# [Instructions for the task]
With the pictures omitted, repeat exactly the lines below starting with the line that has "Close-up of H:Arg54Tyr" and going on through the line that has "Bearing the H:Pro111Ile".

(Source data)
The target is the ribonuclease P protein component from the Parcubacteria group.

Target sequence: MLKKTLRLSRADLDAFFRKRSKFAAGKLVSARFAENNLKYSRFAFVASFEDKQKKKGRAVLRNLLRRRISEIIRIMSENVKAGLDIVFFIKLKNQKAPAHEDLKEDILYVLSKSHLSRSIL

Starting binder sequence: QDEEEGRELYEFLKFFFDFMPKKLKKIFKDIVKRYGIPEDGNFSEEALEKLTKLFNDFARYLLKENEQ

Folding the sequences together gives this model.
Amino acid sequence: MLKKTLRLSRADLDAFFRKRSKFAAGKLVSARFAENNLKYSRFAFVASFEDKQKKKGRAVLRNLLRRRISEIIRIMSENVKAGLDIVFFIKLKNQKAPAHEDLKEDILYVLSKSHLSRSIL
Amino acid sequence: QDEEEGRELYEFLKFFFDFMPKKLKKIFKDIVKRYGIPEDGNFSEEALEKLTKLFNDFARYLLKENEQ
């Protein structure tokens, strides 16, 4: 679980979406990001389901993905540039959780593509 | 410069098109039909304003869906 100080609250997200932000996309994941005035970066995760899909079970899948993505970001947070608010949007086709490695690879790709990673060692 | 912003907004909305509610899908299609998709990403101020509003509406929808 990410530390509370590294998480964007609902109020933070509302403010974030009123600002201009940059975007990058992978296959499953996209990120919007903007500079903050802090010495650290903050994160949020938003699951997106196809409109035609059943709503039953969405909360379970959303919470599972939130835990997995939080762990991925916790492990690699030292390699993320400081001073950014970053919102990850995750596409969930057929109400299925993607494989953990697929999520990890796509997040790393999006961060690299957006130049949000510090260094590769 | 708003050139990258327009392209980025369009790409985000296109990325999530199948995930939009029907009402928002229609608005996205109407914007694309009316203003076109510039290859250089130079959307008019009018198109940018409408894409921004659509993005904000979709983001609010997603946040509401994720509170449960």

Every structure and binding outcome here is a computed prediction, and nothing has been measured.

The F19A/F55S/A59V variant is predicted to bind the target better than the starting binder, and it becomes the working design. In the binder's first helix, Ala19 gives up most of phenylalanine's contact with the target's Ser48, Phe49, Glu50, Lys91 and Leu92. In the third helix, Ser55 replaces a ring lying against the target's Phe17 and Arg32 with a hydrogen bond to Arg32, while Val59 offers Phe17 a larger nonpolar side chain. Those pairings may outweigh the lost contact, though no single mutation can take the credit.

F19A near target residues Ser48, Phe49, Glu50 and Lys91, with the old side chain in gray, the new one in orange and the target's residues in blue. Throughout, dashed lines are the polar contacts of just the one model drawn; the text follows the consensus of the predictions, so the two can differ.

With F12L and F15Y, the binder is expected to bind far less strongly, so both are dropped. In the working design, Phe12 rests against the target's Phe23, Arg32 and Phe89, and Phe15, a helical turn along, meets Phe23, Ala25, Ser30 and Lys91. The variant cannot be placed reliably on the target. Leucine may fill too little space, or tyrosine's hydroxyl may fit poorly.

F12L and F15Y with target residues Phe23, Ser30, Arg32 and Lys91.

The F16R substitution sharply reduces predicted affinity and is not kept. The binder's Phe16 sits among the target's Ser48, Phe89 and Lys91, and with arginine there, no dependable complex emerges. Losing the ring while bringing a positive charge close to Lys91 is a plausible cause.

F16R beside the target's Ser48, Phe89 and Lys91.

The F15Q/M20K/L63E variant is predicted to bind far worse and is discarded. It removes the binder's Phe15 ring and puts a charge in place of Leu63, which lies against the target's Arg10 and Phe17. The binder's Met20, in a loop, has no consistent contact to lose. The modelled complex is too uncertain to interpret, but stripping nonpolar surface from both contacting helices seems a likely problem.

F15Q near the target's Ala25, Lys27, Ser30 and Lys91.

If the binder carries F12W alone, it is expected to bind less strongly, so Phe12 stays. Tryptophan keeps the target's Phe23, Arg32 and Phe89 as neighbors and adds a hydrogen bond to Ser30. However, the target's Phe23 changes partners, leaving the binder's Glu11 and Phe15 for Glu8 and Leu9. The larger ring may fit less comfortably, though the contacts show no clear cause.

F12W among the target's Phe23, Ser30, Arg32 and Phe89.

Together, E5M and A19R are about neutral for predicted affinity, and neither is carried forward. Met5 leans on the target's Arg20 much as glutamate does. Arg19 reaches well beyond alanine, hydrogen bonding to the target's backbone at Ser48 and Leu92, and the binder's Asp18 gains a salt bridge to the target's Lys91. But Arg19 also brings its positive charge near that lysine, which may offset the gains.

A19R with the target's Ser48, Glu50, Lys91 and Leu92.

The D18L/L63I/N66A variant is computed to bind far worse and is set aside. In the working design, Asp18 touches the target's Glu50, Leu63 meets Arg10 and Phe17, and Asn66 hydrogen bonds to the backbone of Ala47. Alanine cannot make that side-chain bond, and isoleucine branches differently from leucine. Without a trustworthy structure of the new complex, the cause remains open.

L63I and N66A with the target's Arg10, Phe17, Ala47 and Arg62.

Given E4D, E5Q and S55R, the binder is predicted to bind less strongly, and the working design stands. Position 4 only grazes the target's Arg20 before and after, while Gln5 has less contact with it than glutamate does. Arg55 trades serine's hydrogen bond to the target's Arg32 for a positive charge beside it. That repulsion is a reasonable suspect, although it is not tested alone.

---

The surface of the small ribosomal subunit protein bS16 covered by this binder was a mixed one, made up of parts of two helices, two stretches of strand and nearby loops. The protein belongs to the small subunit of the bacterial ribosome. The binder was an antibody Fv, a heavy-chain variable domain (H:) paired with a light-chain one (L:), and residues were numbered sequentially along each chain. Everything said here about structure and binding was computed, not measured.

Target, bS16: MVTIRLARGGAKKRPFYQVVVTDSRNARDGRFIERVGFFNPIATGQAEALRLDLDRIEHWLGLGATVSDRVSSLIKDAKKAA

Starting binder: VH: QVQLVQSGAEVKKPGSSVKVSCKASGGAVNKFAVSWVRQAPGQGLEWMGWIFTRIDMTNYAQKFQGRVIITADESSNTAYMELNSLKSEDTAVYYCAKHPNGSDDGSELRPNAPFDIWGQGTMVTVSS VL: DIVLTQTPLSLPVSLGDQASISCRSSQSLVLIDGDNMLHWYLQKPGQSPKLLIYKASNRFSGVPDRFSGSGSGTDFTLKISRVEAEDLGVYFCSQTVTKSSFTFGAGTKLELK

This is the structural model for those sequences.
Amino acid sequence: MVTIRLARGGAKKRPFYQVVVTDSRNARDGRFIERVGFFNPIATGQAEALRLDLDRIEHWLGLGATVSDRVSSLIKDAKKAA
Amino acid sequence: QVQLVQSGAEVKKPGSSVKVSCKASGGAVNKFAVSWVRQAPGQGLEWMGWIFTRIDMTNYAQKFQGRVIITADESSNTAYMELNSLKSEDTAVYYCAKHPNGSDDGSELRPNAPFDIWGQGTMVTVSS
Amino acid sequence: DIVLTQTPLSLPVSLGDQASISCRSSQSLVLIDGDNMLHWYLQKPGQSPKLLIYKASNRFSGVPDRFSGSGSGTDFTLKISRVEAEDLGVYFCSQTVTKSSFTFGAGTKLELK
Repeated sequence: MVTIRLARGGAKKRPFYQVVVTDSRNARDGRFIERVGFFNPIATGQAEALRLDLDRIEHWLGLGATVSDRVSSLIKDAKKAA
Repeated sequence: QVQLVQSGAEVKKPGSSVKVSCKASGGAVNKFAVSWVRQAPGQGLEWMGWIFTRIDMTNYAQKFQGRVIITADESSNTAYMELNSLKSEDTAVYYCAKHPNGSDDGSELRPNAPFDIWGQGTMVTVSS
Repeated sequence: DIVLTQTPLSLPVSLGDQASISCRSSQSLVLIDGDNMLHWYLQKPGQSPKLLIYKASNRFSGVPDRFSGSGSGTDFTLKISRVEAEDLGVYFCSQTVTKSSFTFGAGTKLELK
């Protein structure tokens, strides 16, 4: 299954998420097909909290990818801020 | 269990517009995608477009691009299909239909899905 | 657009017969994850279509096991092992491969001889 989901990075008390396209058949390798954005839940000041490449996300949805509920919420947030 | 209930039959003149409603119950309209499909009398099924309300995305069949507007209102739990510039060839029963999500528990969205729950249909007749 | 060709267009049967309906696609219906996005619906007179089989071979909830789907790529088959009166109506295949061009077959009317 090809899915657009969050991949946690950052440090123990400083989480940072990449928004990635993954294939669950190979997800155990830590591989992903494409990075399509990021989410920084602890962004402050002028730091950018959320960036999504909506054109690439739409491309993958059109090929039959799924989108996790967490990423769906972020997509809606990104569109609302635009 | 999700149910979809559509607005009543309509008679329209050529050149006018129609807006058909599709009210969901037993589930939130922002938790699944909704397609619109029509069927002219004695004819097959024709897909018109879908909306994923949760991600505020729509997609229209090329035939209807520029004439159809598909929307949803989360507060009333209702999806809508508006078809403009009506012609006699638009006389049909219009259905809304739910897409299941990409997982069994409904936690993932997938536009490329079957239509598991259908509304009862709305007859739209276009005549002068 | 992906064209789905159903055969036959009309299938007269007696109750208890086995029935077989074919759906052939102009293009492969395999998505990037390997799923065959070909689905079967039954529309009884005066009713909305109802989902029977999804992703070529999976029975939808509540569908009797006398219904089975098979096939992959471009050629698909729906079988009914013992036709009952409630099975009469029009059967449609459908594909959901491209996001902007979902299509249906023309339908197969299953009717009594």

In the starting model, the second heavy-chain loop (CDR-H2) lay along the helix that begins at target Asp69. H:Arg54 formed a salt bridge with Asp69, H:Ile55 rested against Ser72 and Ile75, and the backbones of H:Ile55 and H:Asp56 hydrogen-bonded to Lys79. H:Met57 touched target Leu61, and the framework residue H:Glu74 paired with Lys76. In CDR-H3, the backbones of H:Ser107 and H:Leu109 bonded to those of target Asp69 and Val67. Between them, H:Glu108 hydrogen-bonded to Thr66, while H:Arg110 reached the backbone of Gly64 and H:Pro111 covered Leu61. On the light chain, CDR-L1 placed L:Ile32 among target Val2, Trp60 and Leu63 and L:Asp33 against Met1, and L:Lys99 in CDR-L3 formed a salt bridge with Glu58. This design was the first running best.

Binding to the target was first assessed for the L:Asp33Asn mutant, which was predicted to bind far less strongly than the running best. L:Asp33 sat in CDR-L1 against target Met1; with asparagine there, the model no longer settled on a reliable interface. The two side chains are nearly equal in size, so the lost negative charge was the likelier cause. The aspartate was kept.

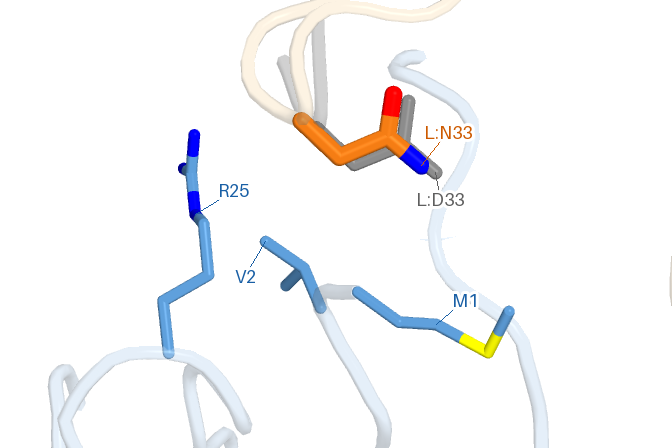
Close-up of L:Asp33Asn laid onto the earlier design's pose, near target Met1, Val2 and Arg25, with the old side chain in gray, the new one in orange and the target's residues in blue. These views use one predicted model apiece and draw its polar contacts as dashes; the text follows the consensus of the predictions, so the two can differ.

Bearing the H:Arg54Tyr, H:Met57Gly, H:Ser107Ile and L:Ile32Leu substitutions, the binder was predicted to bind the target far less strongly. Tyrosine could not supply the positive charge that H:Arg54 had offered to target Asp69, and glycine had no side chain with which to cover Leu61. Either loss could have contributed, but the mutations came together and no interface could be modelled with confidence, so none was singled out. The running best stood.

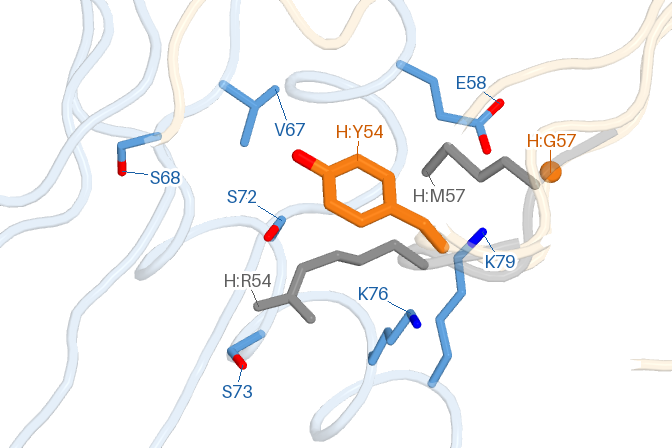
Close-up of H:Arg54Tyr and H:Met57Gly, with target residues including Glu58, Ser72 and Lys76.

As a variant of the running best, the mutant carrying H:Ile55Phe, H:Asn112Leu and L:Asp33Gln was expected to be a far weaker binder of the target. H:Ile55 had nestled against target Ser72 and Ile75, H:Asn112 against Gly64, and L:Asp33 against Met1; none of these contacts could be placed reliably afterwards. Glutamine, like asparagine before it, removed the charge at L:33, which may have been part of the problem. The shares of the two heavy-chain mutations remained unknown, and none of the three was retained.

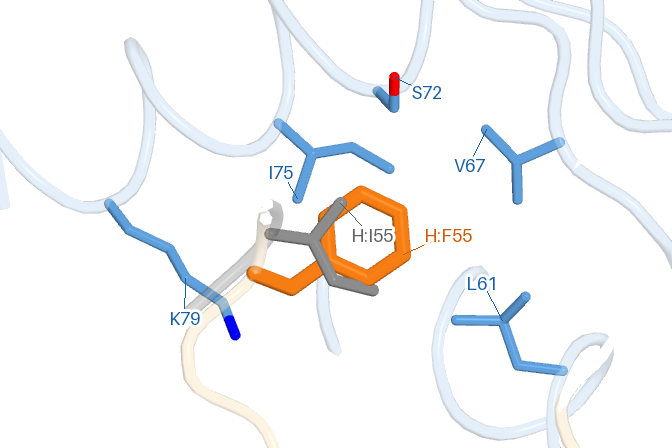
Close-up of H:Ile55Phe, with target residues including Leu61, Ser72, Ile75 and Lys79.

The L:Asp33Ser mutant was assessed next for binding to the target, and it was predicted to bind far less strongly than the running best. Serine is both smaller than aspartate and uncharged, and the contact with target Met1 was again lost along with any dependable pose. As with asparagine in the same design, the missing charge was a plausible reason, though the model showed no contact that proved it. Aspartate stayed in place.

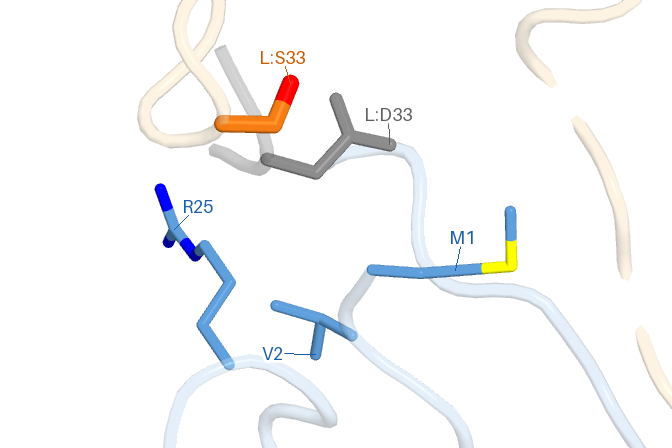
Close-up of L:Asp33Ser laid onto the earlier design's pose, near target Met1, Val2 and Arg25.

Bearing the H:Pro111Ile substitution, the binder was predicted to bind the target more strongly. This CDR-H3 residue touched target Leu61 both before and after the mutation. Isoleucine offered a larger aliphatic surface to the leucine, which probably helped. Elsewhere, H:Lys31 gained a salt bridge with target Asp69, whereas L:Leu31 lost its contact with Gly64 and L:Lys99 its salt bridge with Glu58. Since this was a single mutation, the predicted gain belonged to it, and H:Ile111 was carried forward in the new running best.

# [Task output]
Close-up of H:Arg54Tyr and H:Met57Gly, with target residues including Glu58, Ser72 and Lys76.

As a variant of the running best, the mutant carrying H:Ile55Phe, H:Asn112Leu and L:Asp33Gln was expected to be a far weaker binder of the target. H:Ile55 had nestled against target Ser72 and Ile75, H:Asn112 against Gly64, and L:Asp33 against Met1; none of these contacts could be placed reliably afterwards. Glutamine, like asparagine before it, removed the charge at L:33, which may have been part of the problem. The shares of the two heavy-chain mutations remained unknown, and none of the three was retained.

Close-up of H:Ile55Phe, with target residues including Leu61, Ser72, Ile75 and Lys79.

The L:Asp33Ser mutant was assessed next for binding to the target, and it was predicted to bind far less strongly than the running best. Serine is both smaller than aspartate and uncharged, and the contact with target Met1 was again lost along with any dependable pose. As with asparagine in the same design, the missing charge was a plausible reason, though the model showed no contact that proved it. Aspartate stayed in place.

Close-up of L:Asp33Ser laid onto the earlier design's pose, near target Met1, Val2 and Arg25.

Bearing the H:Pro111Ile substitution, the binder was predicted to bind the target more strongly. This CDR-H3 residue touched target Leu61 both before and after the mutation. Isoleucine offered a larger aliphatic surface to the leucine, which probably helped. Elsewhere, H:Lys31 gained a salt bridge with target Asp69, whereas L:Leu31 lost its contact with Gly64 and L:Lys99 its salt bridge with Glu58. Since this was a single mutation, the predicted gain belonged to it, and H:Ile111 was carried forward in the new running best.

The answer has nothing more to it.